(Stored data)
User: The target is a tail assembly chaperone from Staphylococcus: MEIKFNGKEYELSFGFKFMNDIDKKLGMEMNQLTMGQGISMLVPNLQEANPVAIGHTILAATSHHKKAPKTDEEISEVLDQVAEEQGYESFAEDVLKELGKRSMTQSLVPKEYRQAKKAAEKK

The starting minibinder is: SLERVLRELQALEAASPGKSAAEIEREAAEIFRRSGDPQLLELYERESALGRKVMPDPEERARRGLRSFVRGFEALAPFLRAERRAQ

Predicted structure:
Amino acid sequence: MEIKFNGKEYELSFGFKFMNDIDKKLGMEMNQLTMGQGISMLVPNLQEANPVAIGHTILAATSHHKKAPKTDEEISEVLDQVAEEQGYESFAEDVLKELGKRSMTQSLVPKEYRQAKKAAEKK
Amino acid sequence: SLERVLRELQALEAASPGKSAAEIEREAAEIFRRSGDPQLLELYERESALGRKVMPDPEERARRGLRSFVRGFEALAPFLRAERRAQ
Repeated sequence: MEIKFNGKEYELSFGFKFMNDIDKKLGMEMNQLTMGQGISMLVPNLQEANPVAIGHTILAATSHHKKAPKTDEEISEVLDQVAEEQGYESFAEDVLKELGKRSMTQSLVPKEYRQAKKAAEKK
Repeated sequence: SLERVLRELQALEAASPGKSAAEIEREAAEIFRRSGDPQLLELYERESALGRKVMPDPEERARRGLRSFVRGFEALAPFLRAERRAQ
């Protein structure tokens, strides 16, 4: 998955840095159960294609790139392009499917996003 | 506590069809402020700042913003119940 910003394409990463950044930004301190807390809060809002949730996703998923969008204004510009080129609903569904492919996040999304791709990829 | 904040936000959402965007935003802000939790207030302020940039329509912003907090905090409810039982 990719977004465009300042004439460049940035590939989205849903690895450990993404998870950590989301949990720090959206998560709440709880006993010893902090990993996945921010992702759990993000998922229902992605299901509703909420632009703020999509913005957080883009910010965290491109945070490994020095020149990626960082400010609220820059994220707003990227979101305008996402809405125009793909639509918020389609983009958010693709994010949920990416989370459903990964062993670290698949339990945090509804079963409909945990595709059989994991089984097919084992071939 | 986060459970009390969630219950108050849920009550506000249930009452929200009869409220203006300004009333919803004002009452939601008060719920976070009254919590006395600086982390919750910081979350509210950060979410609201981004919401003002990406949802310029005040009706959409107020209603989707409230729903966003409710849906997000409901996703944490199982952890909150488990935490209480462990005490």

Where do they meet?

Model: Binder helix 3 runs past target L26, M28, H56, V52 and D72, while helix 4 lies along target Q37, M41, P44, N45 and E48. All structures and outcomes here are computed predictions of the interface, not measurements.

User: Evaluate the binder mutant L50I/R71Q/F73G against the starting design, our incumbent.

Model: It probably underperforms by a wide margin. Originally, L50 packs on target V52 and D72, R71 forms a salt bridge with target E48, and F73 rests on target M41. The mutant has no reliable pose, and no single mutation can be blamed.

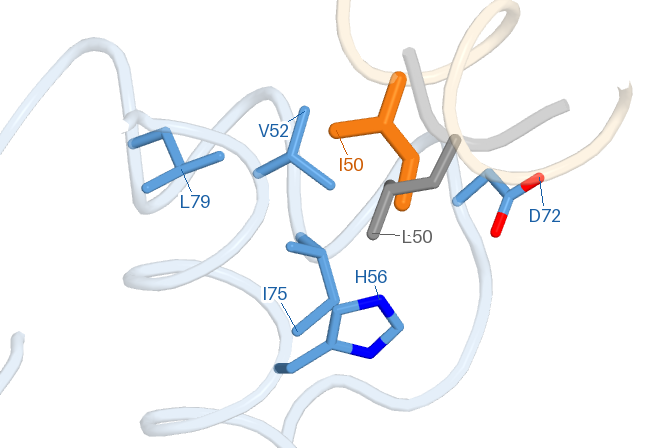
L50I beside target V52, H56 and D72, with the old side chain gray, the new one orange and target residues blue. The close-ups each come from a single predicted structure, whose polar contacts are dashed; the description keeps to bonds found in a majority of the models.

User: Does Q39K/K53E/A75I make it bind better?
---
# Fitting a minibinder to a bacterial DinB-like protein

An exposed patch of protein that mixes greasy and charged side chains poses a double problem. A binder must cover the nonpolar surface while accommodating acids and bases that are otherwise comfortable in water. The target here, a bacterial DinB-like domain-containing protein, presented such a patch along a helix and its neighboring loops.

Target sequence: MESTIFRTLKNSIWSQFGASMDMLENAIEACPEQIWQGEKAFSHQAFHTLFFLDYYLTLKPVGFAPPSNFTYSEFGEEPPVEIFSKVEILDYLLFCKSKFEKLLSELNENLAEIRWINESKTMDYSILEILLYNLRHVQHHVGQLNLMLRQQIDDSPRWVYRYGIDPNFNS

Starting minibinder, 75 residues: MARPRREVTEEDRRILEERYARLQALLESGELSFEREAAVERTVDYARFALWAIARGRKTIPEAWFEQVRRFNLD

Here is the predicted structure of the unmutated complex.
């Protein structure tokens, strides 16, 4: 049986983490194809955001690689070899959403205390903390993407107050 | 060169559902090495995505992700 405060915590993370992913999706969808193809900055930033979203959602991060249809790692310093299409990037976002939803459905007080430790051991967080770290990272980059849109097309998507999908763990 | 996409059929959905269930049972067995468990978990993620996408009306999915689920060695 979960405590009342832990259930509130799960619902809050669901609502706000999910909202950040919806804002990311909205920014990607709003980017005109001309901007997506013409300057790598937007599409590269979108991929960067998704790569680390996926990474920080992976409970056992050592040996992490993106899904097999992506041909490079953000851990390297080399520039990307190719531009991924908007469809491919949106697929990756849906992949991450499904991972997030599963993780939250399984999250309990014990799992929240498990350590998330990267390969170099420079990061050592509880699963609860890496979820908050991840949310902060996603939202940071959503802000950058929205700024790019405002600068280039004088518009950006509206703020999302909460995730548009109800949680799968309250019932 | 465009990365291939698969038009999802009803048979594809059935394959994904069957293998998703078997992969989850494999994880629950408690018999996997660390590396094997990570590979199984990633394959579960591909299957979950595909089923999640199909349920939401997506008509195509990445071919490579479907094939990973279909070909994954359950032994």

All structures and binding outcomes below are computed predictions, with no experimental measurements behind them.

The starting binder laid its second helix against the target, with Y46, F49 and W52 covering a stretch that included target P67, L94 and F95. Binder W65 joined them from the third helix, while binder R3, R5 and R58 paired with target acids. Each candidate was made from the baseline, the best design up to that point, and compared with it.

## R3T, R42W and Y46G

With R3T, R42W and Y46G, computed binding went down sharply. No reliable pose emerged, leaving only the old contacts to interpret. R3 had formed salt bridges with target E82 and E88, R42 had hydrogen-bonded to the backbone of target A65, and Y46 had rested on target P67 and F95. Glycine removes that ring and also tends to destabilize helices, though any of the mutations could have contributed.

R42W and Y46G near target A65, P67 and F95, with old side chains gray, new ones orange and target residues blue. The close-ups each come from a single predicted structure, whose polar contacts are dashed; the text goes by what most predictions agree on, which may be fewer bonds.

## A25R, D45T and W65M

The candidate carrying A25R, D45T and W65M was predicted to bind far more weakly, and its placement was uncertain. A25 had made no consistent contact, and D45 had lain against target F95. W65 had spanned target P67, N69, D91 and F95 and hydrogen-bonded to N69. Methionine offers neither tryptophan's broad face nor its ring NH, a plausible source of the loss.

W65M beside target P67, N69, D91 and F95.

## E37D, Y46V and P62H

=== Exercise goal ===
Repeat exactly the lines above, from the line that contains "16, 4: 998955840095159960294609790139392009499917996003" down through the line that contains "User: Does Q39K/K53E/A75I". Include both of those lines and none of the pictures.

=== Your response ===
């Protein structure tokens, strides 16, 4: 998955840095159960294609790139392009499917996003 | 506590069809402020700042913003119940 910003394409990463950044930004301190807390809060809002949730996703998923969008204004510009080129609903569904492919996040999304791709990829 | 904040936000959402965007935003802000939790207030302020940039329509912003907090905090409810039982 990719977004465009300042004439460049940035590939989205849903690895450990993404998870950590989301949990720090959206998560709440709880006993010893902090990993996945921010992702759990993000998922229902992605299901509703909420632009703020999509913005957080883009910010965290491109945070490994020095020149990626960082400010609220820059994220707003990227979101305008996402809405125009793909639509918020389609983009958010693709994010949920990416989370459903990964062993670290698949339990945090509804079963409909945990595709059989994991089984097919084992071939 | 986060459970009390969630219950108050849920009550506000249930009452929200009869409220203006300004009333919803004002009452939601008060719920976070009254919590006395600086982390919750910081979350509210950060979410609201981004919401003002990406949802310029005040009706959409107020209603989707409230729903966003409710849906997000409901996703944490199982952890909150488990935490209480462990005490």

Where do they meet?

Model: Binder helix 3 runs past target L26, M28, H56, V52 and D72, while helix 4 lies along target Q37, M41, P44, N45 and E48. All structures and outcomes here are computed predictions of the interface, not measurements.

User: Evaluate the binder mutant L50I/R71Q/F73G against the starting design, our incumbent.

Model: It probably underperforms by a wide margin. Originally, L50 packs on target V52 and D72, R71 forms a salt bridge with target E48, and F73 rests on target M41. The mutant has no reliable pose, and no single mutation can be blamed.

L50I beside target V52, H56 and D72, with the old side chain gray, the new one orange and target residues blue. The close-ups each come from a single predicted structure, whose polar contacts are dashed; the description keeps to bonds found in a majority of the models.

User: Does Q39K/K53E/A75I make it bind better?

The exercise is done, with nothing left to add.